Lawyers are the only legal path, yet charge magnitudes beyond minimum wage. Charging $100's per hour for as many hours as lawyers wish leaves justice impossible.

It's not even the pretense of honesty or equity.

ToppaTom

“Warren Buffet is 100% correct. The top class has to pay more taxes and the lower and middle classes have to pay less.“

#1. Berkshire Hathaway CEO Warren Buffett, the third-richest person in the world, openly admits his own company still owes taxes for years 2002 through 2004 and 2005 through 2009, according to the New York Post.

http://www.huffingtonpost.com/2011/08/29/warren-buffett-taxes-berkshire-hathaway_n_941099.html

#2. The Top 1% earners pay ~40% of all income taxes, the same as the entire bottom 95%.

Obama claims a millionaire pays less than someone with $100k income.

I don’t think millionaires even pay a lower percentage of their income.
But either way, they typically pay MUCH more, typically over $100k; that's equal to the other guy’s total income.

What IS their fair share ? 100%?
Let's make Warren pay at least 30%

Everyone should pay SOME taxes ? ?

You mean the 50% of the population that pay no taxes ?

The people are not supposed to work for the government. No really, they aren’t.

#3. Back to autos
If the 2012 Chevy Sonic gets 40 mpg on highway, will Obama ?
Let's find out.

Roger Pham

@TT,
The progressive tax rates in the Reagan era was a lot more progressive than now, and the economy grew quite well. Let's do a System Restore, and re-instate the previous tax rates that worked. The deep tax cut of GWB did not work!

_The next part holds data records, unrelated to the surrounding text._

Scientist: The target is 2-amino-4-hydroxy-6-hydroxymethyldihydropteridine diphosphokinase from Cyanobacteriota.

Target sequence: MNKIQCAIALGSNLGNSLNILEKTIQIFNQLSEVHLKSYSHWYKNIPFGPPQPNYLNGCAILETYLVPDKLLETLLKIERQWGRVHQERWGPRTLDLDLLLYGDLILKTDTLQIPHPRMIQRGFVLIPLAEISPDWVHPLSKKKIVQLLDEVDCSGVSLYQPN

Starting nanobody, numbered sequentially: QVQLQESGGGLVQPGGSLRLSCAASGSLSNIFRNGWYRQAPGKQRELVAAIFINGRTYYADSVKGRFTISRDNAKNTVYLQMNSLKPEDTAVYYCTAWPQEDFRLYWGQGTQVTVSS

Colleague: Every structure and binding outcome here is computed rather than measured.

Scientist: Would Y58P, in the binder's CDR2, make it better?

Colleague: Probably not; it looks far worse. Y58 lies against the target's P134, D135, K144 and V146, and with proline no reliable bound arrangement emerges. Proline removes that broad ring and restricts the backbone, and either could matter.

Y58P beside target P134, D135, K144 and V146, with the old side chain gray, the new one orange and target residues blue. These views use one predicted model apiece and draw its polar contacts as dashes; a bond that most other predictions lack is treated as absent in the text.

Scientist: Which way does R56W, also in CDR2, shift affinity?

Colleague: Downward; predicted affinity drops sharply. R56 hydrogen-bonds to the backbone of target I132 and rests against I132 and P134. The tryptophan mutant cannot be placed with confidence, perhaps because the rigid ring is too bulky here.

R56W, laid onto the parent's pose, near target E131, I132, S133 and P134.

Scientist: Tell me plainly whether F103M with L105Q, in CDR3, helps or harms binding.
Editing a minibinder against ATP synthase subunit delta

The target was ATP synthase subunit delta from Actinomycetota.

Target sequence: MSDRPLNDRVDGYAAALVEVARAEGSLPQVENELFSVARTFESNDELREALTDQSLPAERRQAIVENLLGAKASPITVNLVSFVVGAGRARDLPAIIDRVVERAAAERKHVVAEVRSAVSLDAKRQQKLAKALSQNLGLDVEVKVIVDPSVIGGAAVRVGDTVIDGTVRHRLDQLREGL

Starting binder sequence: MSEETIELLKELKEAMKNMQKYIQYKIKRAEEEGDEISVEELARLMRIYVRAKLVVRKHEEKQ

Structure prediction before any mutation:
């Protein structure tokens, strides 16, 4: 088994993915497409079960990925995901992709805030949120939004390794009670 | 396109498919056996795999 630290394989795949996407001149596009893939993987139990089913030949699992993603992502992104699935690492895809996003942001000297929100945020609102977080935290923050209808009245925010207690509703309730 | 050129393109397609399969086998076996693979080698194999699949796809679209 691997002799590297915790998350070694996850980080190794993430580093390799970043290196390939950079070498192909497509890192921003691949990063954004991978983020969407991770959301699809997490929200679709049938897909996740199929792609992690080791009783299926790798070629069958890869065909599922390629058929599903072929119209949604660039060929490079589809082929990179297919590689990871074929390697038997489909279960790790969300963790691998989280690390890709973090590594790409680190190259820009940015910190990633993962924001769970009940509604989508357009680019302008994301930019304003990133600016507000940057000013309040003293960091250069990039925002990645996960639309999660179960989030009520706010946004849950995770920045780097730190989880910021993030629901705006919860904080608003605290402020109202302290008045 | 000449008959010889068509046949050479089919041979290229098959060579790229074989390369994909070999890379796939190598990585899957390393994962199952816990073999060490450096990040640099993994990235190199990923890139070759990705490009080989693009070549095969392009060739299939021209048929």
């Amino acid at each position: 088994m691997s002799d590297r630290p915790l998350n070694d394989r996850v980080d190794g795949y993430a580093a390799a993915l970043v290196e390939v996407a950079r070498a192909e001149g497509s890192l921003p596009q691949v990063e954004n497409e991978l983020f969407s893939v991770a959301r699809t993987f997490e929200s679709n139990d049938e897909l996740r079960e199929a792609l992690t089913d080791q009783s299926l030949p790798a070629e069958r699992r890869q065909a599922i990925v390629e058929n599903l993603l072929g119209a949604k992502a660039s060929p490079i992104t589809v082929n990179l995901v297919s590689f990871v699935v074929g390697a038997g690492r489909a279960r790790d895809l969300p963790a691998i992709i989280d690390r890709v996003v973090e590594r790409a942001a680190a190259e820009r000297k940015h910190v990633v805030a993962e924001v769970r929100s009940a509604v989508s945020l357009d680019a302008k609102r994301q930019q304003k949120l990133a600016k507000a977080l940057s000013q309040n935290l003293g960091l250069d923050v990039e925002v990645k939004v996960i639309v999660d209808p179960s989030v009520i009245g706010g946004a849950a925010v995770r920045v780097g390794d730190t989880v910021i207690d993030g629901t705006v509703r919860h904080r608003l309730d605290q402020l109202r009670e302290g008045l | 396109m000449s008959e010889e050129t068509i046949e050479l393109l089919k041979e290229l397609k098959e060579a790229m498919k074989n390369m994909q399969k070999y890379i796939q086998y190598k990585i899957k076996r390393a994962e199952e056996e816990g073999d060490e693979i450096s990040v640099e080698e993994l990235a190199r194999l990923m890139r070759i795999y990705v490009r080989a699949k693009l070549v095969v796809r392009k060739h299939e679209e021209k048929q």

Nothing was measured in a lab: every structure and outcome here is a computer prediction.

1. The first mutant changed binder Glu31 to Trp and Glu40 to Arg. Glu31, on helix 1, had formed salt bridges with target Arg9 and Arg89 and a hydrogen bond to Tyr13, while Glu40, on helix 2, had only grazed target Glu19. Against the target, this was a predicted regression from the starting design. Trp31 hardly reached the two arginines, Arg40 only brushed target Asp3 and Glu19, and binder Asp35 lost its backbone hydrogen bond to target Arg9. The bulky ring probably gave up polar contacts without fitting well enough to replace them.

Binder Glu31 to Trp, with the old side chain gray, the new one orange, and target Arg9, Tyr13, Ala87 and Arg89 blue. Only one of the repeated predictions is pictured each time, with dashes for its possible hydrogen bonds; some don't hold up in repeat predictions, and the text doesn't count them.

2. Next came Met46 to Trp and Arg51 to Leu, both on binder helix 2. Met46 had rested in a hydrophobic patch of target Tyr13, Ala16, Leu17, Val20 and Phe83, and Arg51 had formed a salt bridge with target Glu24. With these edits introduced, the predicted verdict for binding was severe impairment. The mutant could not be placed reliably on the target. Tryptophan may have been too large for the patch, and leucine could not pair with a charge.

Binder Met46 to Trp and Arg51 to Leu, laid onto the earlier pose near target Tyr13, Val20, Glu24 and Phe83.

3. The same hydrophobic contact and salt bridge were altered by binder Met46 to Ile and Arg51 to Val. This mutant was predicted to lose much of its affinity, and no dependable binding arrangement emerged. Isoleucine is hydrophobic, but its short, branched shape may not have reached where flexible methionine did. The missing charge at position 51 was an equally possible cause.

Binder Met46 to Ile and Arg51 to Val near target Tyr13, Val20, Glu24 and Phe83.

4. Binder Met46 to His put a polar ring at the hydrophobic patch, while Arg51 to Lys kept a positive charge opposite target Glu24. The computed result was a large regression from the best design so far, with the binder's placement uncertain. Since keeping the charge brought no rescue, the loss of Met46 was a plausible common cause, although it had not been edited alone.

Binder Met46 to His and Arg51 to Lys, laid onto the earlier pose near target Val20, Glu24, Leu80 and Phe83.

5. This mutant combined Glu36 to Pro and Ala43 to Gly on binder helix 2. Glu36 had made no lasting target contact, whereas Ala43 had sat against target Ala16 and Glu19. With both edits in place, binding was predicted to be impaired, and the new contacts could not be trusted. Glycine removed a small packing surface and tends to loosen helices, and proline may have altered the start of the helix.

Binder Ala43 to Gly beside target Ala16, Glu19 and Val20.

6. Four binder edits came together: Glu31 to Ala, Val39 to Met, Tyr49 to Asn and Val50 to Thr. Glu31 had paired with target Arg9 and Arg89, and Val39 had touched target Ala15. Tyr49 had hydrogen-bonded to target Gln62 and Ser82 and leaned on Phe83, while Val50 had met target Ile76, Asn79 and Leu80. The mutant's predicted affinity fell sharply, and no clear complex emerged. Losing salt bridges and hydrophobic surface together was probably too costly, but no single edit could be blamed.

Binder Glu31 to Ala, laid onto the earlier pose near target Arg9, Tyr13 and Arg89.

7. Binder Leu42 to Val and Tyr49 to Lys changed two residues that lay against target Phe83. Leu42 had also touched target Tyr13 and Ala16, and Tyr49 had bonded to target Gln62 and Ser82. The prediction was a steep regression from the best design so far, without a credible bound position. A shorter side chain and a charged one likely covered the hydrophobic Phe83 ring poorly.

Tax rates is like Air:Fuel ratio in a combustion engine. It has got to be just right to promote clean and vigorous combustion. Otherwise, the engine will stall.
Ditto for the Economic Engine and the Job Creation Engine! They will need "just-right" progressive tax rates. No theory can tell you what tax rates would be best for the economy, only empirical evidences can...Stick with what worked under Reagan and Clinton!

Why did Warren Buffet claimed that he paid lower tax rates than his secretary? It is because the capital gain tax rate currently is only 15%, down from 28% before, thanks to the genius of GWB, the most successful GOP president of all time! If a significant percentage of Buffet's income came from capital gain, then, indeed, he paid a lower tax rate than all the salaried people who are working for him.

Back to autos: GM's current success is owed to Obama's bail out, so yes, Obama can also claim the credit. Better yet, the Sonic is made in the USA, perhaps under the New Deal, unlike the Chevy Aveo is made by Daewoo in Korea. So, let's cheer for the Sonic and wish the best for its success.